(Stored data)
________________________
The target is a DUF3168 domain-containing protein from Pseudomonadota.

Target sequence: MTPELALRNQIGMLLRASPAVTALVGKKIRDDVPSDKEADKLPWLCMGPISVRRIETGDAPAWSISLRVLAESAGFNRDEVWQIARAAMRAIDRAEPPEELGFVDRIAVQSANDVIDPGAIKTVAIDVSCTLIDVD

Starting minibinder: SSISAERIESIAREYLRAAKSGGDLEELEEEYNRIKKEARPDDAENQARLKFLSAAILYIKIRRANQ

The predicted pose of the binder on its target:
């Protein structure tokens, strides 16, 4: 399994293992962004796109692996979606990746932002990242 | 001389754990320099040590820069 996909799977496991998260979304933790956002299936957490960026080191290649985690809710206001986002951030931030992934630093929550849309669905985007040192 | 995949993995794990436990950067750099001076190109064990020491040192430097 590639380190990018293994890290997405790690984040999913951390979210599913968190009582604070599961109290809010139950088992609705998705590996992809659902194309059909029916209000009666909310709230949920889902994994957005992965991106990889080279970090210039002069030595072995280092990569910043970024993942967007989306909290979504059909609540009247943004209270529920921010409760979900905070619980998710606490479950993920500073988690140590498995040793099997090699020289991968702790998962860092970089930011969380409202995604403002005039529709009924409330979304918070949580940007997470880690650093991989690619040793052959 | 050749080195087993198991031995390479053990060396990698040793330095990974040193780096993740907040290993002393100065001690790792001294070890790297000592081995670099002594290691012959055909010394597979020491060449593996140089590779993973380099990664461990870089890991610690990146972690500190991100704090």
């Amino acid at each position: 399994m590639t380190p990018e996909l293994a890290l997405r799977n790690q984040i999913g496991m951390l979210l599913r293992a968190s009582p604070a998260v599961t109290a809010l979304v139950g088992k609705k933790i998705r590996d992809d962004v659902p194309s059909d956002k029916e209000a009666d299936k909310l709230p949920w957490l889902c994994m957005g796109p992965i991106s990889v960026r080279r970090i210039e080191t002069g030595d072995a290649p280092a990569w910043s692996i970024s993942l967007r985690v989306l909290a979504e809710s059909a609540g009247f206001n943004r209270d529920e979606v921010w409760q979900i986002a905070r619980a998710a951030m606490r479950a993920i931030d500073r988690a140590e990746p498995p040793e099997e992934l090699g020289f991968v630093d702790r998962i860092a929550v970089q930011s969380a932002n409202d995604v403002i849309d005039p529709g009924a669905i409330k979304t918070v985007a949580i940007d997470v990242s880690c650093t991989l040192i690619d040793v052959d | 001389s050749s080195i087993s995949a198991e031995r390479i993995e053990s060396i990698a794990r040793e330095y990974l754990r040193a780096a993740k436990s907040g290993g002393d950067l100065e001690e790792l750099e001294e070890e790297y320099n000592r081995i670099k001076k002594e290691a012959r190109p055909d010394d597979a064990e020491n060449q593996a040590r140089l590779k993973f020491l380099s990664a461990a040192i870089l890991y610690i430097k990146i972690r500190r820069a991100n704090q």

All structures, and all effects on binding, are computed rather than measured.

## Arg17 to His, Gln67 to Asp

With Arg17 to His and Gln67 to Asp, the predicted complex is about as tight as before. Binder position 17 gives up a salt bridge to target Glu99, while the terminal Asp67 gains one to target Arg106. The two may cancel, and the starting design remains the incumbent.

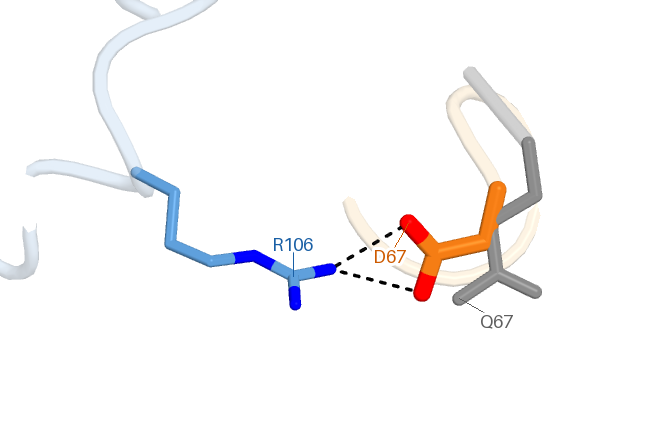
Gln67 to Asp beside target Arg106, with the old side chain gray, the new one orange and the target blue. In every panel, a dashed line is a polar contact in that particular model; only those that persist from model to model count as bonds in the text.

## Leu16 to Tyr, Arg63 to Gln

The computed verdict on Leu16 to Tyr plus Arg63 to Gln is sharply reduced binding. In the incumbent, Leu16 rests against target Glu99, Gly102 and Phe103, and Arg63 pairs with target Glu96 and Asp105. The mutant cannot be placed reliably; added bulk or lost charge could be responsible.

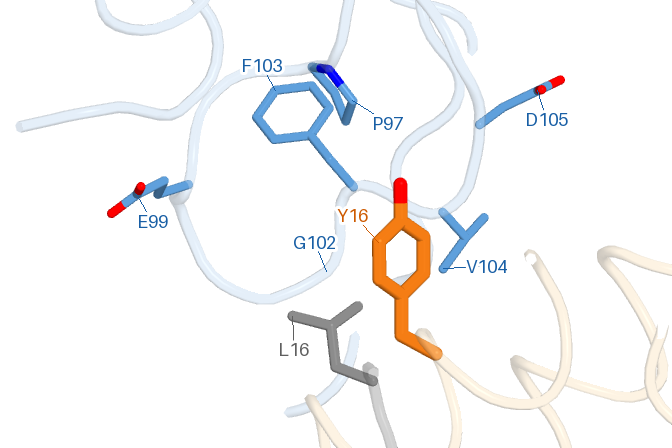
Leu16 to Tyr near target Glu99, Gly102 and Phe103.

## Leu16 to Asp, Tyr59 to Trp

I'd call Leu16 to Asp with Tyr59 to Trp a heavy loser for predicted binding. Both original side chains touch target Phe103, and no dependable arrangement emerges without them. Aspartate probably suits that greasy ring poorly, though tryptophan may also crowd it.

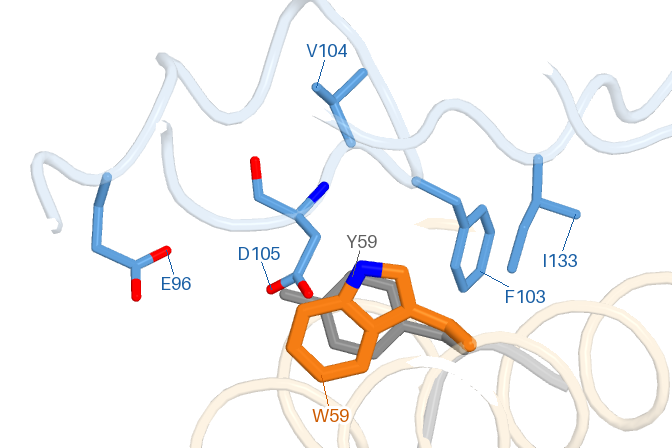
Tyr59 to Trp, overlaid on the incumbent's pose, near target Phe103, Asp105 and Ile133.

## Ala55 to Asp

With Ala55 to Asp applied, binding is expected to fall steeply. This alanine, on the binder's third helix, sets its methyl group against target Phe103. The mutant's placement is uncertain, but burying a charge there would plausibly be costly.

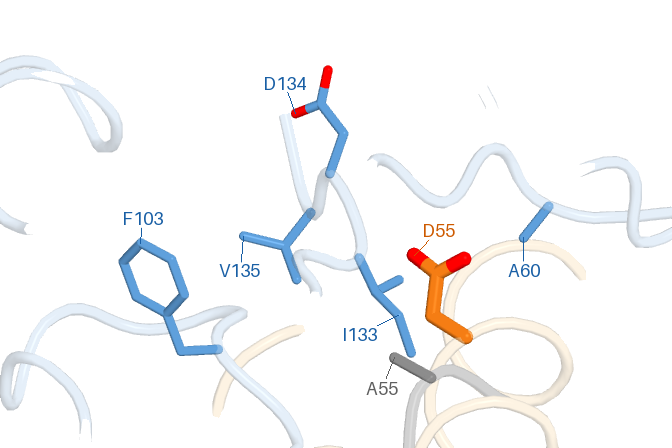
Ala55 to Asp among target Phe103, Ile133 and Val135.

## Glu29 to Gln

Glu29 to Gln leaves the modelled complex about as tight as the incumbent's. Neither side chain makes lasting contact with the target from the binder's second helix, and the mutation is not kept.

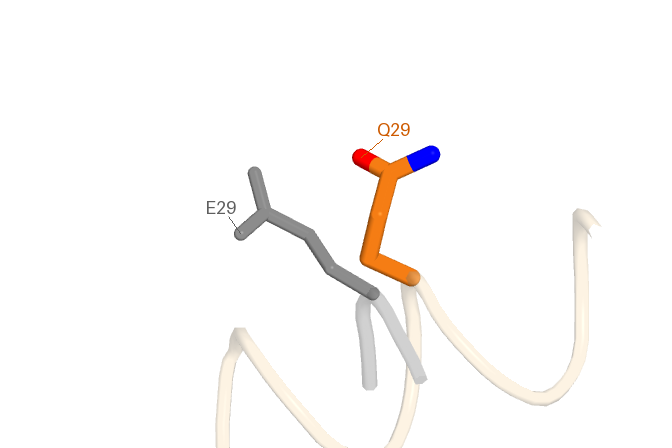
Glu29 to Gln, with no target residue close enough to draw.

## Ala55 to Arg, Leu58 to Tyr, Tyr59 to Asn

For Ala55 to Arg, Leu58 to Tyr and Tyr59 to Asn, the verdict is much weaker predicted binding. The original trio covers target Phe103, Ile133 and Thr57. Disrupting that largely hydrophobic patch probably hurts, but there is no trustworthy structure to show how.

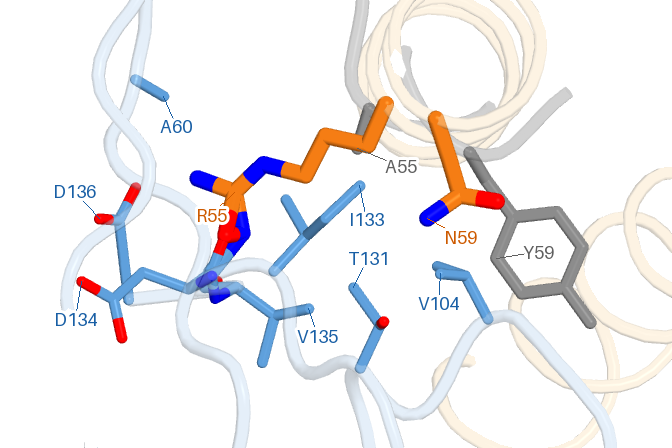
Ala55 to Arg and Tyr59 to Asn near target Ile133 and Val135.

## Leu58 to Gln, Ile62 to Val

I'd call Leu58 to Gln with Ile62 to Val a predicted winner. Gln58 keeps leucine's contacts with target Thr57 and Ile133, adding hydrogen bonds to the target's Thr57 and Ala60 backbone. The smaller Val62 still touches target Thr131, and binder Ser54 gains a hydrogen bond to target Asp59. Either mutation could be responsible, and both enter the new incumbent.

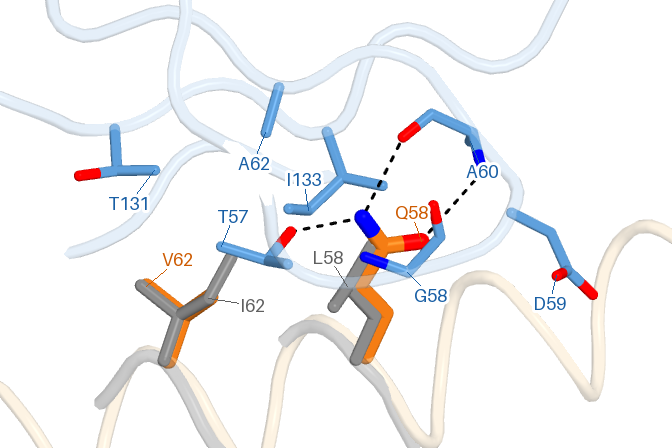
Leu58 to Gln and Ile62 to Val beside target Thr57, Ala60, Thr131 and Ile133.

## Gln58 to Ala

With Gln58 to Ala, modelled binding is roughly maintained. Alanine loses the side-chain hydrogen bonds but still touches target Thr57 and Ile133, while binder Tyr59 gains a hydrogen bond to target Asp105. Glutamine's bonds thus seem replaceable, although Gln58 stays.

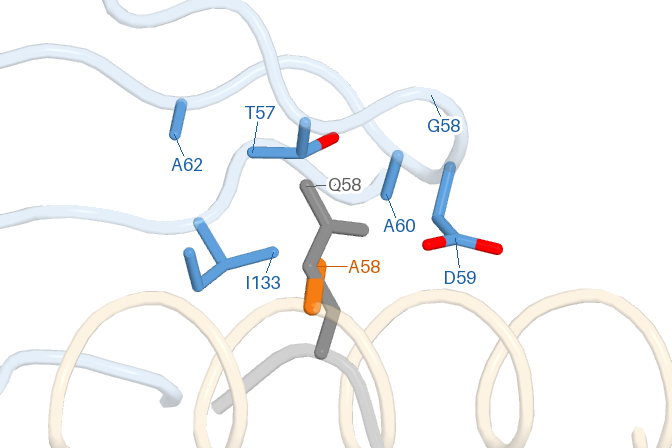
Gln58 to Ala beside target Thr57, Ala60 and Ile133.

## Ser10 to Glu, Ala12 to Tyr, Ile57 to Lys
________________________
*What the task requires*
A word-for-word transcript of the entries above is needed, with pictures removed.

*Answer area*
The target is a DUF3168 domain-containing protein from Pseudomonadota.

Target sequence: MTPELALRNQIGMLLRASPAVTALVGKKIRDDVPSDKEADKLPWLCMGPISVRRIETGDAPAWSISLRVLAESAGFNRDEVWQIARAAMRAIDRAEPPEELGFVDRIAVQSANDVIDPGAIKTVAIDVSCTLIDVD

Starting minibinder: SSISAERIESIAREYLRAAKSGGDLEELEEEYNRIKKEARPDDAENQARLKFLSAAILYIKIRRANQ

The predicted pose of the binder on its target:
């Protein structure tokens, strides 16, 4: 399994293992962004796109692996979606990746932002990242 | 001389754990320099040590820069 996909799977496991998260979304933790956002299936957490960026080191290649985690809710206001986002951030931030992934630093929550849309669905985007040192 | 995949993995794990436990950067750099001076190109064990020491040192430097 590639380190990018293994890290997405790690984040999913951390979210599913968190009582604070599961109290809010139950088992609705998705590996992809659902194309059909029916209000009666909310709230949920889902994994957005992965991106990889080279970090210039002069030595072995280092990569910043970024993942967007989306909290979504059909609540009247943004209270529920921010409760979900905070619980998710606490479950993920500073988690140590498995040793099997090699020289991968702790998962860092970089930011969380409202995604403002005039529709009924409330979304918070949580940007997470880690650093991989690619040793052959 | 050749080195087993198991031995390479053990060396990698040793330095990974040193780096993740907040290993002393100065001690790792001294070890790297000592081995670099002594290691012959055909010394597979020491060449593996140089590779993973380099990664461990870089890991610690990146972690500190991100704090």
């Amino acid at each position: 399994m590639t380190p990018e996909l293994a890290l997405r799977n790690q984040i999913g496991m951390l979210l599913r293992a968190s009582p604070a998260v599961t109290a809010l979304v139950g088992k609705k933790i998705r590996d992809d962004v659902p194309s059909d956002k029916e209000a009666d299936k909310l709230p949920w957490l889902c994994m957005g796109p992965i991106s990889v960026r080279r970090i210039e080191t002069g030595d072995a290649p280092a990569w910043s692996i970024s993942l967007r985690v989306l909290a979504e809710s059909a609540g009247f206001n943004r209270d529920e979606v921010w409760q979900i986002a905070r619980a998710a951030m606490r479950a993920i931030d500073r988690a140590e990746p498995p040793e099997e992934l090699g020289f991968v630093d702790r998962i860092a929550v970089q930011s969380a932002n409202d995604v403002i849309d005039p529709g009924a669905i409330k979304t918070v985007a949580i940007d997470v990242s880690c650093t991989l040192i690619d040793v052959d | 001389s050749s080195i087993s995949a198991e031995r390479i993995e053990s060396i990698a794990r040793e330095y990974l754990r040193a780096a993740k436990s907040g290993g002393d950067l100065e001690e790792l750099e001294e070890e790297y320099n000592r081995i670099k001076k002594e290691a012959r190109p055909d010394d597979a064990e020491n060449q593996a040590r140089l590779k993973f020491l380099s990664a461990a040192i870089l890991y610690i430097k990146i972690r500190r820069a991100n704090q």

All structures, and all effects on binding, are computed rather than measured.

## Arg17 to His, Gln67 to Asp

With Arg17 to His and Gln67 to Asp, the predicted complex is about as tight as before. Binder position 17 gives up a salt bridge to target Glu99, while the terminal Asp67 gains one to target Arg106. The two may cancel, and the starting design remains the incumbent.

Gln67 to Asp beside target Arg106, with the old side chain gray, the new one orange and the target blue. In every panel, a dashed line is a polar contact in that particular model; only those that persist from model to model count as bonds in the text.

## Leu16 to Tyr, Arg63 to Gln

The computed verdict on Leu16 to Tyr plus Arg63 to Gln is sharply reduced binding. In the incumbent, Leu16 rests against target Glu99, Gly102 and Phe103, and Arg63 pairs with target Glu96 and Asp105. The mutant cannot be placed reliably; added bulk or lost charge could be responsible.

Leu16 to Tyr near target Glu99, Gly102 and Phe103.

## Leu16 to Asp, Tyr59 to Trp

I'd call Leu16 to Asp with Tyr59 to Trp a heavy loser for predicted binding. Both original side chains touch target Phe103, and no dependable arrangement emerges without them. Aspartate probably suits that greasy ring poorly, though tryptophan may also crowd it.

Tyr59 to Trp, overlaid on the incumbent's pose, near target Phe103, Asp105 and Ile133.

## Ala55 to Asp

With Ala55 to Asp applied, binding is expected to fall steeply. This alanine, on the binder's third helix, sets its methyl group against target Phe103. The mutant's placement is uncertain, but burying a charge there would plausibly be costly.

Ala55 to Asp among target Phe103, Ile133 and Val135.

## Glu29 to Gln

Glu29 to Gln leaves the modelled complex about as tight as the incumbent's. Neither side chain makes lasting contact with the target from the binder's second helix, and the mutation is not kept.

Glu29 to Gln, with no target residue close enough to draw.

## Ala55 to Arg, Leu58 to Tyr, Tyr59 to Asn

For Ala55 to Arg, Leu58 to Tyr and Tyr59 to Asn, the verdict is much weaker predicted binding. The original trio covers target Phe103, Ile133 and Thr57. Disrupting that largely hydrophobic patch probably hurts, but there is no trustworthy structure to show how.

Ala55 to Arg and Tyr59 to Asn near target Ile133 and Val135.

## Leu58 to Gln, Ile62 to Val

I'd call Leu58 to Gln with Ile62 to Val a predicted winner. Gln58 keeps leucine's contacts with target Thr57 and Ile133, adding hydrogen bonds to the target's Thr57 and Ala60 backbone. The smaller Val62 still touches target Thr131, and binder Ser54 gains a hydrogen bond to target Asp59. Either mutation could be responsible, and both enter the new incumbent.

Leu58 to Gln and Ile62 to Val beside target Thr57, Ala60, Thr131 and Ile133.

## Gln58 to Ala

With Gln58 to Ala, modelled binding is roughly maintained. Alanine loses the side-chain hydrogen bonds but still touches target Thr57 and Ile133, while binder Tyr59 gains a hydrogen bond to target Asp105. Glutamine's bonds thus seem replaceable, although Gln58 stays.

Gln58 to Ala beside target Thr57, Ala60 and Ile133.

## Ser10 to Glu, Ala12 to Tyr, Ile57 to Lys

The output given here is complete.